Sweet Christ, I'm crying, I'm actually weeping with borrowed shame as I type this. So then there was a cooking segment with a very nice old lady, some sort of deep-frying expert, who Kimmel proceeded to torment. They battered up various food items and threw them in a deep fryer, Kimmel and Carrola yammering to be heard over each other the whole time. I don't know how many shots they had in them here at the 30-minute mark, but it was more than me. Anyway, they got a wristwatch from somebody in the audience and deep-fried that. Ha ha. Just chaos, and not wacky, madap chaos either. More of a please-somebody-help-them chaos.
Then Kimmel asked the woman, who was very short and squat, "How do you eat this stuff all the time and stay so thin?" That was when my sympathy for him snapped to hatred.
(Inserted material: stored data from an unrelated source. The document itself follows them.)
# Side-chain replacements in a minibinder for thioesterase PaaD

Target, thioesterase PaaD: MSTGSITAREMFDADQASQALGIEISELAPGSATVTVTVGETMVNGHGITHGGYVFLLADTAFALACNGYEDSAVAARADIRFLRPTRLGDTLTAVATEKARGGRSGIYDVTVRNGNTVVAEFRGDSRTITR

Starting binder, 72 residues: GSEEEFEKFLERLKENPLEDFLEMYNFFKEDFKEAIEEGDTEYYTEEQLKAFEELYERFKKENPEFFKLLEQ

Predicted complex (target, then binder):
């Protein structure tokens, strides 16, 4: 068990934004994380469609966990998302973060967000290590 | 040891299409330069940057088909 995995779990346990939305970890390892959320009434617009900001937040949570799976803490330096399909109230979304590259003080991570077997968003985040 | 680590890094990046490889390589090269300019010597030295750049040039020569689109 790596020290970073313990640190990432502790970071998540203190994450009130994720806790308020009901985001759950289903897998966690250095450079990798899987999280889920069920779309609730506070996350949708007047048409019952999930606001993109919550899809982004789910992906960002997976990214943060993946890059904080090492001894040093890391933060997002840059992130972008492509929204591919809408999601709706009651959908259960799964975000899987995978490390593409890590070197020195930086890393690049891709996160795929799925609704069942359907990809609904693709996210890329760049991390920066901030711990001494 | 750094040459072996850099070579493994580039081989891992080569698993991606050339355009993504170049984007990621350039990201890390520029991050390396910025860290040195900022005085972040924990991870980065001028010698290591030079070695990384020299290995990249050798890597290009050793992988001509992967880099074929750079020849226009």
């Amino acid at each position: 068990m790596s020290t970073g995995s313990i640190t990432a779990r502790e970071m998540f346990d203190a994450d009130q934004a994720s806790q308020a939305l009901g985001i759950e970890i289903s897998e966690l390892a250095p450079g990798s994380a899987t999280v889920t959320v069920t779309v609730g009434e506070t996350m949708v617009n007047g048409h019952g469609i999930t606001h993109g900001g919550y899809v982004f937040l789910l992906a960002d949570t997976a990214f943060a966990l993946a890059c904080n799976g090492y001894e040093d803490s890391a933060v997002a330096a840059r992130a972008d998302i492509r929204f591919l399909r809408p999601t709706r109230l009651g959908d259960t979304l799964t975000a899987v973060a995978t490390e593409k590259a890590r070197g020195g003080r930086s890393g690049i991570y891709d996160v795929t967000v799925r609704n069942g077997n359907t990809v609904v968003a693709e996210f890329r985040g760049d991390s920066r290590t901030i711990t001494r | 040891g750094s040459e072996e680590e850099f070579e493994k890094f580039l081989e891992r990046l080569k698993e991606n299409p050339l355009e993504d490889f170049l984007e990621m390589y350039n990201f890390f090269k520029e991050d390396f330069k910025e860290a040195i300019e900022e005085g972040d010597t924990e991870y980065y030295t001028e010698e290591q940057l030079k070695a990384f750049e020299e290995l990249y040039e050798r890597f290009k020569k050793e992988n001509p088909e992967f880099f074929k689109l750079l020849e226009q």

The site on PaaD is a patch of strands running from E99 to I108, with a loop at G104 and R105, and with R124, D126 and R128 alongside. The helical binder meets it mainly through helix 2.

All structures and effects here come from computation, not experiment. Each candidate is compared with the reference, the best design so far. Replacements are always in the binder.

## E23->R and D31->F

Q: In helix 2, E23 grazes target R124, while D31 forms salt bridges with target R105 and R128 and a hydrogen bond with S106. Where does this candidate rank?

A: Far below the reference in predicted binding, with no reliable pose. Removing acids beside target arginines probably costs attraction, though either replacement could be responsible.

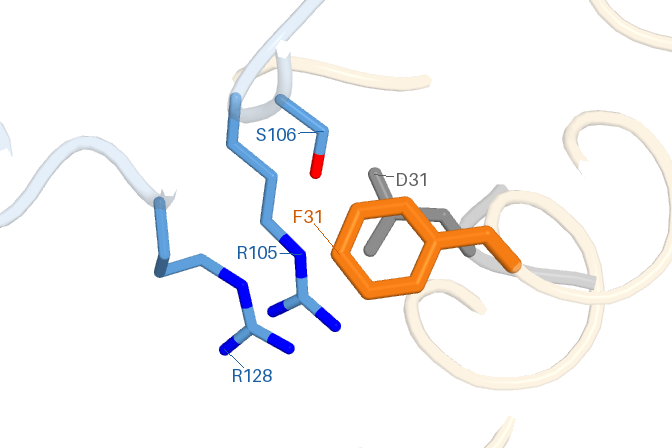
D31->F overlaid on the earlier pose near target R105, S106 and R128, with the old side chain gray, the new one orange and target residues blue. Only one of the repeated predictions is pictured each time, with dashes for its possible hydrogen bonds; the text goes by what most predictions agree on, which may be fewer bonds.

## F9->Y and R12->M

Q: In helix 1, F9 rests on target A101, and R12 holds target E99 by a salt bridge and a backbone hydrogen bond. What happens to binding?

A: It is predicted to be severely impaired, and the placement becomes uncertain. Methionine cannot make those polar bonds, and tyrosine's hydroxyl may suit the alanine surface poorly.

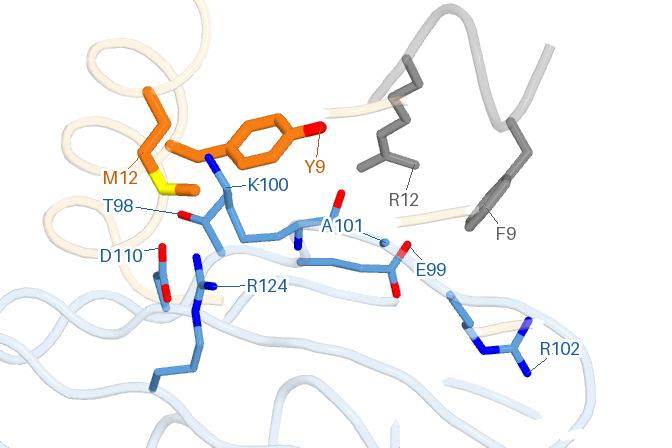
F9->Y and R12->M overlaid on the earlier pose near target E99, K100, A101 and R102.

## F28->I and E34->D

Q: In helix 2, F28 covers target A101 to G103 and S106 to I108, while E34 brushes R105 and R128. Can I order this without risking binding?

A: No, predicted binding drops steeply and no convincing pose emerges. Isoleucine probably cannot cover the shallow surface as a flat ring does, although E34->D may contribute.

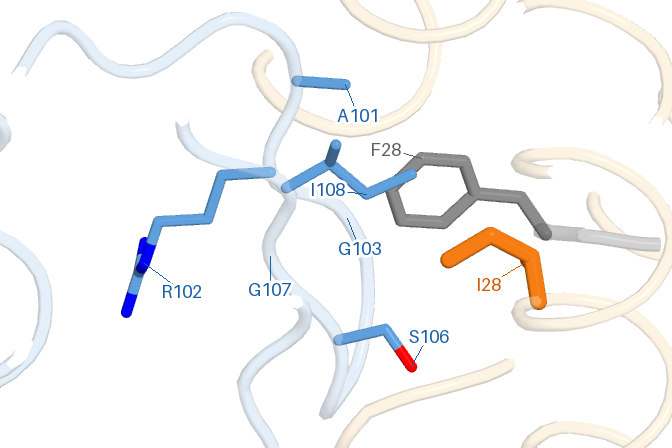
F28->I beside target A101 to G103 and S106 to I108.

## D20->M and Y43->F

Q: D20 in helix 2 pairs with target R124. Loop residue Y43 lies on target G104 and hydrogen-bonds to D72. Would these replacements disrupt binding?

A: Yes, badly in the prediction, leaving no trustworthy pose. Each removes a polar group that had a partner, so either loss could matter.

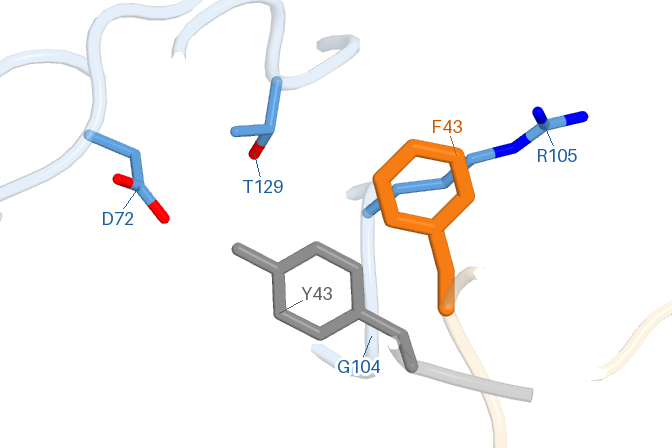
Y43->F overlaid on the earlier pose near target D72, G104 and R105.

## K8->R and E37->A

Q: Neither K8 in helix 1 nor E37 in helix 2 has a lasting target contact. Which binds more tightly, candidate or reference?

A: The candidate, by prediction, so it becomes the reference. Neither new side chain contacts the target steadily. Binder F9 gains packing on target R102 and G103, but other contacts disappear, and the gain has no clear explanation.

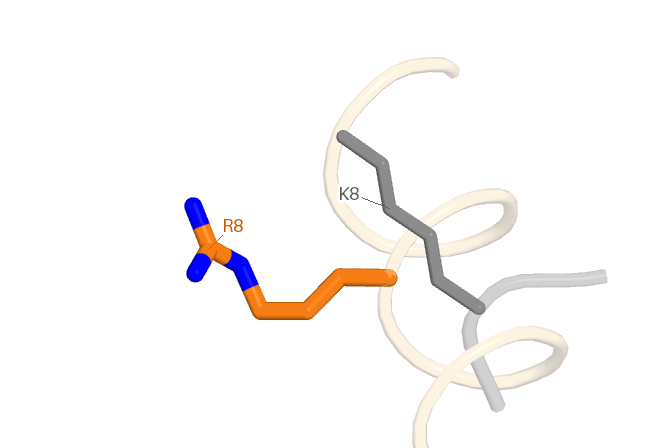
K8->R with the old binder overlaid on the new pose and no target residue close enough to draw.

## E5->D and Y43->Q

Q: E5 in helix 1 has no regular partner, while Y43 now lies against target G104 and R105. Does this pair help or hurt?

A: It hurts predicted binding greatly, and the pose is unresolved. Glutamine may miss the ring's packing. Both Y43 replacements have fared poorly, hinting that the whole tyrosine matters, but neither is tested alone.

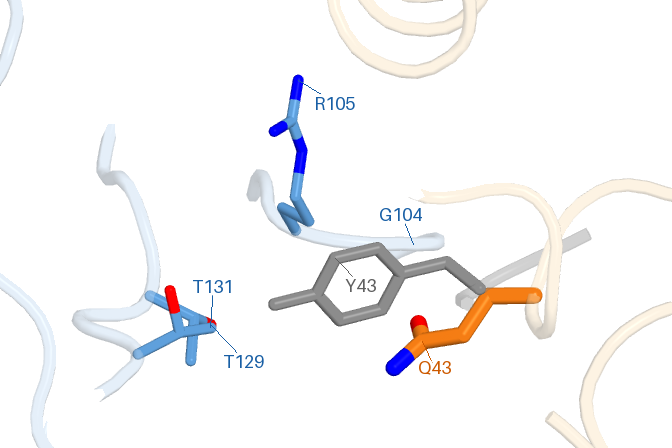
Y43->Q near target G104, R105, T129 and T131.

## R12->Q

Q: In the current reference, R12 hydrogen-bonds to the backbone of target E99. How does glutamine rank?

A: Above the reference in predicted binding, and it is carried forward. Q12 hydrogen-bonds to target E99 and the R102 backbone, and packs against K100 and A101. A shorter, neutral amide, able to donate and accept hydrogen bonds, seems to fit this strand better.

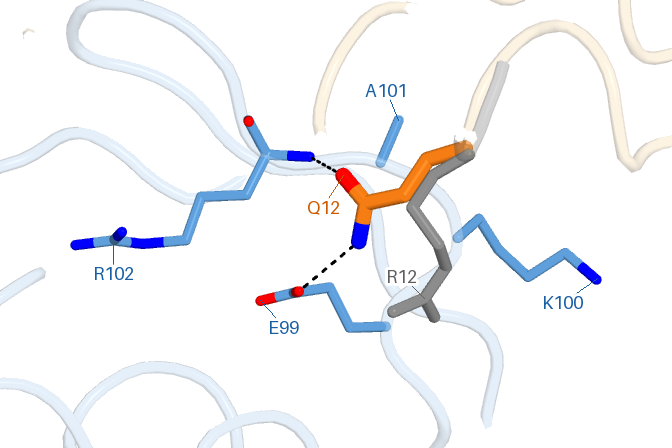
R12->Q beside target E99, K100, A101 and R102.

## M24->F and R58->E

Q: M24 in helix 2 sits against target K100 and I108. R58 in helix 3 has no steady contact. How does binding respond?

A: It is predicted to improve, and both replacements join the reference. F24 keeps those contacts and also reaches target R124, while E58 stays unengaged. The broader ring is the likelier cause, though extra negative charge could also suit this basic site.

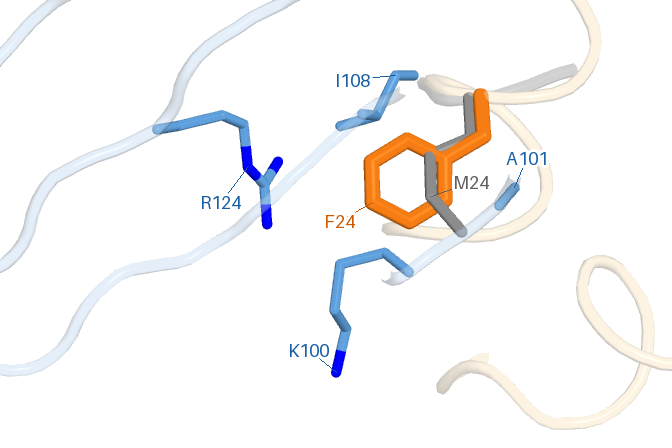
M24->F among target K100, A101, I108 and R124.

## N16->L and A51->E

What the fuck, Kimmel? You were lucky to get her on the show at all, you dumbass! Your first guest was Adam Carolla! Well, when he grabbed the poor woman and started kissing her full on the mouth, that's when I just had to shut it off.
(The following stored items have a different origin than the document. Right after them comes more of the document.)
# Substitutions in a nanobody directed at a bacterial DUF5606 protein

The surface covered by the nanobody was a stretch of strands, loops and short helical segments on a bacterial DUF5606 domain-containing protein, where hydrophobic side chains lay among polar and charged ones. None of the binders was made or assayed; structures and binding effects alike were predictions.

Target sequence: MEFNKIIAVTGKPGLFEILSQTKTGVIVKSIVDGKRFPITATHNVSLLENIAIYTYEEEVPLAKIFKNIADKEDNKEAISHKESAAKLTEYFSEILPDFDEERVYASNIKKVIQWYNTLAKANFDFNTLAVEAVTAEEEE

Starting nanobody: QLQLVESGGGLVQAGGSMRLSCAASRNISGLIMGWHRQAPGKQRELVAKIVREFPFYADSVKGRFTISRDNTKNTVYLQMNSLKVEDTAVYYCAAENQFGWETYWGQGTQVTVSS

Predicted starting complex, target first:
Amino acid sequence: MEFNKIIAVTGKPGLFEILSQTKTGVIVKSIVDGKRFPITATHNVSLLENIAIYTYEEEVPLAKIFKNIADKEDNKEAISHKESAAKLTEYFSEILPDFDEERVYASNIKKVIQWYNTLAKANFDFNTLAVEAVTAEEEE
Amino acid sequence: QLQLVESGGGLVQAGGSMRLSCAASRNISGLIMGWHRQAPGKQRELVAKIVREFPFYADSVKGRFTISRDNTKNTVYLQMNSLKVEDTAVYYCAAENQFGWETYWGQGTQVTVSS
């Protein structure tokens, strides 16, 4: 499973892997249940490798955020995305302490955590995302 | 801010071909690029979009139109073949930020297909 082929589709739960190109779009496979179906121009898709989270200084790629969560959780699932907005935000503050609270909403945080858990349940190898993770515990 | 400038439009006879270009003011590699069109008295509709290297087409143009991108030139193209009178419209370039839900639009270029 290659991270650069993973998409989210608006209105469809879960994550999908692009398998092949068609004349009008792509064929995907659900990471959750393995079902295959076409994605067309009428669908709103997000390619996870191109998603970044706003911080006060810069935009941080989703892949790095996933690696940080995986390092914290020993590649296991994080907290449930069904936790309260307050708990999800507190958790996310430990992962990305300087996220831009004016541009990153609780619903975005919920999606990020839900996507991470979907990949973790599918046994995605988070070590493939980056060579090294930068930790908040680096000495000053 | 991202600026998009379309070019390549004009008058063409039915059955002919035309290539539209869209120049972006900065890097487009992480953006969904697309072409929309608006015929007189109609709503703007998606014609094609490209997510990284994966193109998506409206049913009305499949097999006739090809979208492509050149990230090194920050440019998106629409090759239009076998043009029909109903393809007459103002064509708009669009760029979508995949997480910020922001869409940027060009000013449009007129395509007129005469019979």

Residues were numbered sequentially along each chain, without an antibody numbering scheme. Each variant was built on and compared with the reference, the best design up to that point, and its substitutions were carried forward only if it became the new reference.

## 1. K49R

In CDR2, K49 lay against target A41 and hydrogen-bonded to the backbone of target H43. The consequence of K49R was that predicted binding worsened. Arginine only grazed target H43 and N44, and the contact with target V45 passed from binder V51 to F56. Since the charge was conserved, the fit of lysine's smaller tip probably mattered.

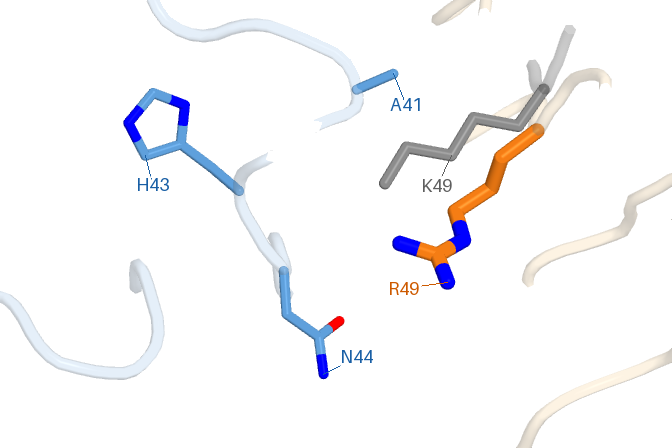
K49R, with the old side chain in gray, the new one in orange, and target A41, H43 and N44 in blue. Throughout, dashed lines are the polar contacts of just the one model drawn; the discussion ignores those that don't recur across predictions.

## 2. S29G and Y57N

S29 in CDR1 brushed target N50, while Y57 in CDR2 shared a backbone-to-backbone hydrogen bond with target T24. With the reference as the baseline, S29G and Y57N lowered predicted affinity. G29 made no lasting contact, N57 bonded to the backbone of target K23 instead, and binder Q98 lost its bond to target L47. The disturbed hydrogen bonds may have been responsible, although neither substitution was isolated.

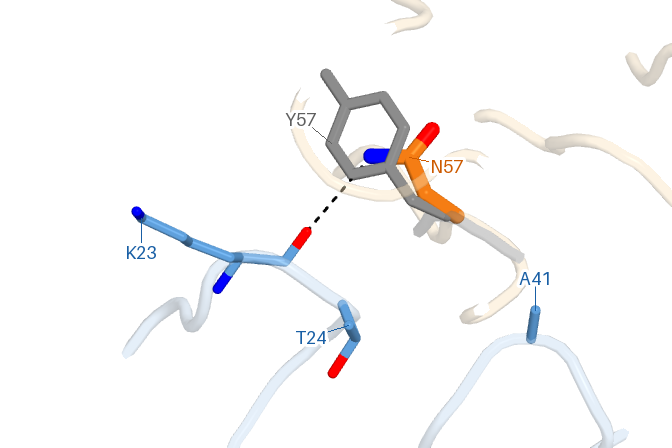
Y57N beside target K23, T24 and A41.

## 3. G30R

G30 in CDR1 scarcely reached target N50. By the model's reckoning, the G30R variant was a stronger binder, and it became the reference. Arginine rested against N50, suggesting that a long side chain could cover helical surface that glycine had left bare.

(Update: I just watched 10 more minutes of it. There was this inept "ventriloquist" who spoke English as his 3rd or 4th language and couldn't possibly be funny even in his 1st, and Kimmel kept interrupting his act, and the poor dumb bastard brought everything to a dead stop to haltingly demand some respect, and under the circumstances I think he more than deserved it. I had to turn it off again at that point, but I hope the audience rushed the stage to get some of that booze before their ordeal was over. Maybe tomorrow I'll try to finish the episode and find out.)
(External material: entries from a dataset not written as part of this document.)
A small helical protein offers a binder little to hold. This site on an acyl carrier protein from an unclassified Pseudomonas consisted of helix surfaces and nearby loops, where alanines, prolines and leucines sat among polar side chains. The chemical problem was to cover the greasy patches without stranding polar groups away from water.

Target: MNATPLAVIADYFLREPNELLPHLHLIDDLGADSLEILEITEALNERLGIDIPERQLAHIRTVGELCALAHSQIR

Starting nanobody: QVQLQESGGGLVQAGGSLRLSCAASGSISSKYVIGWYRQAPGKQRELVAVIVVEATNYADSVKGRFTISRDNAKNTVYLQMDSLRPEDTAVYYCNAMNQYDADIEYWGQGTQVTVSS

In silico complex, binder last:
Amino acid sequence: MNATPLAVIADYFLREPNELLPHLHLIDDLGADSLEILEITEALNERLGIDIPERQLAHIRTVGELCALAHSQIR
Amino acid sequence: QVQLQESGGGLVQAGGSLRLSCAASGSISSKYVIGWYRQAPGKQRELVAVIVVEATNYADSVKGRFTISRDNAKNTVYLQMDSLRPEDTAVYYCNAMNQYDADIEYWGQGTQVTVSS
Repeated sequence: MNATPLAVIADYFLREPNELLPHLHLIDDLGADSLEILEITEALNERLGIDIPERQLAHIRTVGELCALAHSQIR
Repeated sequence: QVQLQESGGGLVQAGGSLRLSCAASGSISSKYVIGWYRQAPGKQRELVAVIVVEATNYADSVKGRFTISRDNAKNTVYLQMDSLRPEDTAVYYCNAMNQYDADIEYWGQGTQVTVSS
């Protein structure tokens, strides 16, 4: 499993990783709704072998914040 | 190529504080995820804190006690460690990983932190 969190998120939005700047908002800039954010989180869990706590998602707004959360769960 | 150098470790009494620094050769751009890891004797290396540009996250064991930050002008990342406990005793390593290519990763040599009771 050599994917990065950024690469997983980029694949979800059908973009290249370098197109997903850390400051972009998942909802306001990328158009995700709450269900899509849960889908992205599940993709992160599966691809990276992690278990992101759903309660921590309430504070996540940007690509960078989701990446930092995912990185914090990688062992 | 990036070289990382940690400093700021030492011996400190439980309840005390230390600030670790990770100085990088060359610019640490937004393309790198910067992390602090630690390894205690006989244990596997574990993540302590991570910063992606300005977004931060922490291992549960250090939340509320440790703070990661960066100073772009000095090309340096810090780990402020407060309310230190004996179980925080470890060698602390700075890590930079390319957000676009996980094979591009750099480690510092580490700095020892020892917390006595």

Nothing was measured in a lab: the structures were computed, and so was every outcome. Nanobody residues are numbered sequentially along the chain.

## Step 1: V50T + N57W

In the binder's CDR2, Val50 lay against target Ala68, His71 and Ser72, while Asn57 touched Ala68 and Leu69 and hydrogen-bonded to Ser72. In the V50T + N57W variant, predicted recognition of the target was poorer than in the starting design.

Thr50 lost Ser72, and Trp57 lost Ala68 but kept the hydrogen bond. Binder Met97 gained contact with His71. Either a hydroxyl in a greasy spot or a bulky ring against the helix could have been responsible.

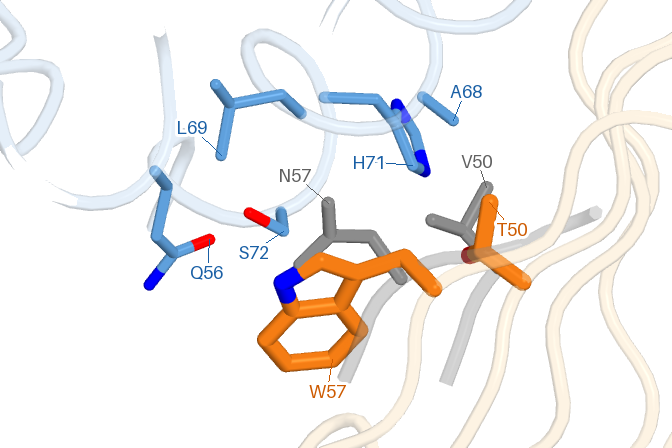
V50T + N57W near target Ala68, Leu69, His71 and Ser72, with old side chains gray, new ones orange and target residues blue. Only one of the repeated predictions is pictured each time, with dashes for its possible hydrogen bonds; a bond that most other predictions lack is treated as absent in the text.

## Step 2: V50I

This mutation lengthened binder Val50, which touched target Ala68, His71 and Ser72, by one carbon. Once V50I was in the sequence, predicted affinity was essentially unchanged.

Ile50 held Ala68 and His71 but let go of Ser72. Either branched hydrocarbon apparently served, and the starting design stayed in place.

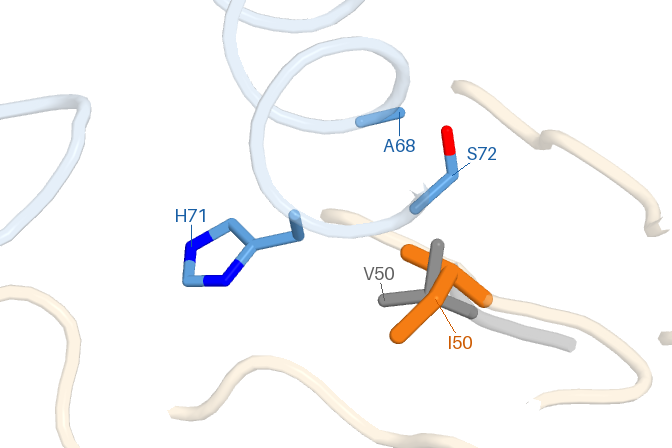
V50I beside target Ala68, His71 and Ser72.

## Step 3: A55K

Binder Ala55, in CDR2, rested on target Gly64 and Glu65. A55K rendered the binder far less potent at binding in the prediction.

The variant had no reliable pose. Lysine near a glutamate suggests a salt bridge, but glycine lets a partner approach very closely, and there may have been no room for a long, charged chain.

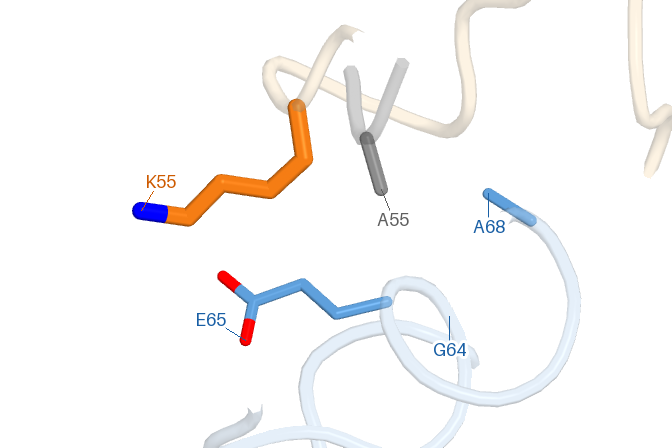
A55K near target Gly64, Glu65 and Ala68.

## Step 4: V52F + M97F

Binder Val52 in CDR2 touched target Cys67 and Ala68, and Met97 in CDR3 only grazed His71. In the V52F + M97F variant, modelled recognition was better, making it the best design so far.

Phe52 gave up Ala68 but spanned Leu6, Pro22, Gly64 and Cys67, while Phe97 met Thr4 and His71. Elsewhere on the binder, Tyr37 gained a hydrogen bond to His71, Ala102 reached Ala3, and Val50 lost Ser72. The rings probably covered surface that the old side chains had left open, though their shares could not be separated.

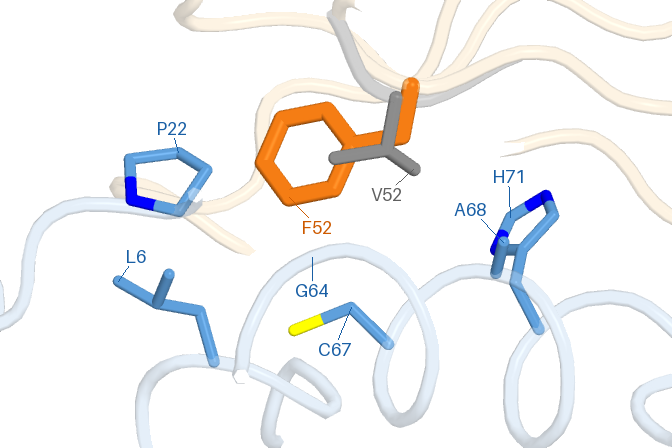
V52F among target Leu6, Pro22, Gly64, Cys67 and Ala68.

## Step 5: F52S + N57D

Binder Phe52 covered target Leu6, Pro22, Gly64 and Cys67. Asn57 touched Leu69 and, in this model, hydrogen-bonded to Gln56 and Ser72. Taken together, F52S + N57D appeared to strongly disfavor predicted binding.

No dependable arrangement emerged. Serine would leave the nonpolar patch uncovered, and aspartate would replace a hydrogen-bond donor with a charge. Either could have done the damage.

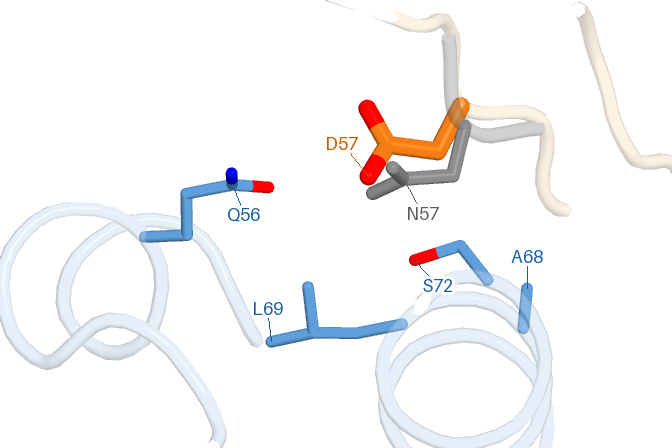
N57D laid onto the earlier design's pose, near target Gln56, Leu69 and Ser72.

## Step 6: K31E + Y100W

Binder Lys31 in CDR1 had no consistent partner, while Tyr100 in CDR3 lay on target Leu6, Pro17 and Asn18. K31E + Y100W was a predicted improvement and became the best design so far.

So to recap: Live broadcast and apparently no rehearsals. AWOL writers. No ideas. No guests. Millions spent on a set with an open bar that they used for one night. Bewildered studio audience. Depressed, panicky, and now openly drunken host. The whole mess locked in a death spiral, halfway through its first week.
Chevy and Magic, a nation forgives you.
P.S. Sorry, Snoop. You did actually provide a few good moments. If the porno thing didn't hurt your career, this probably won't either.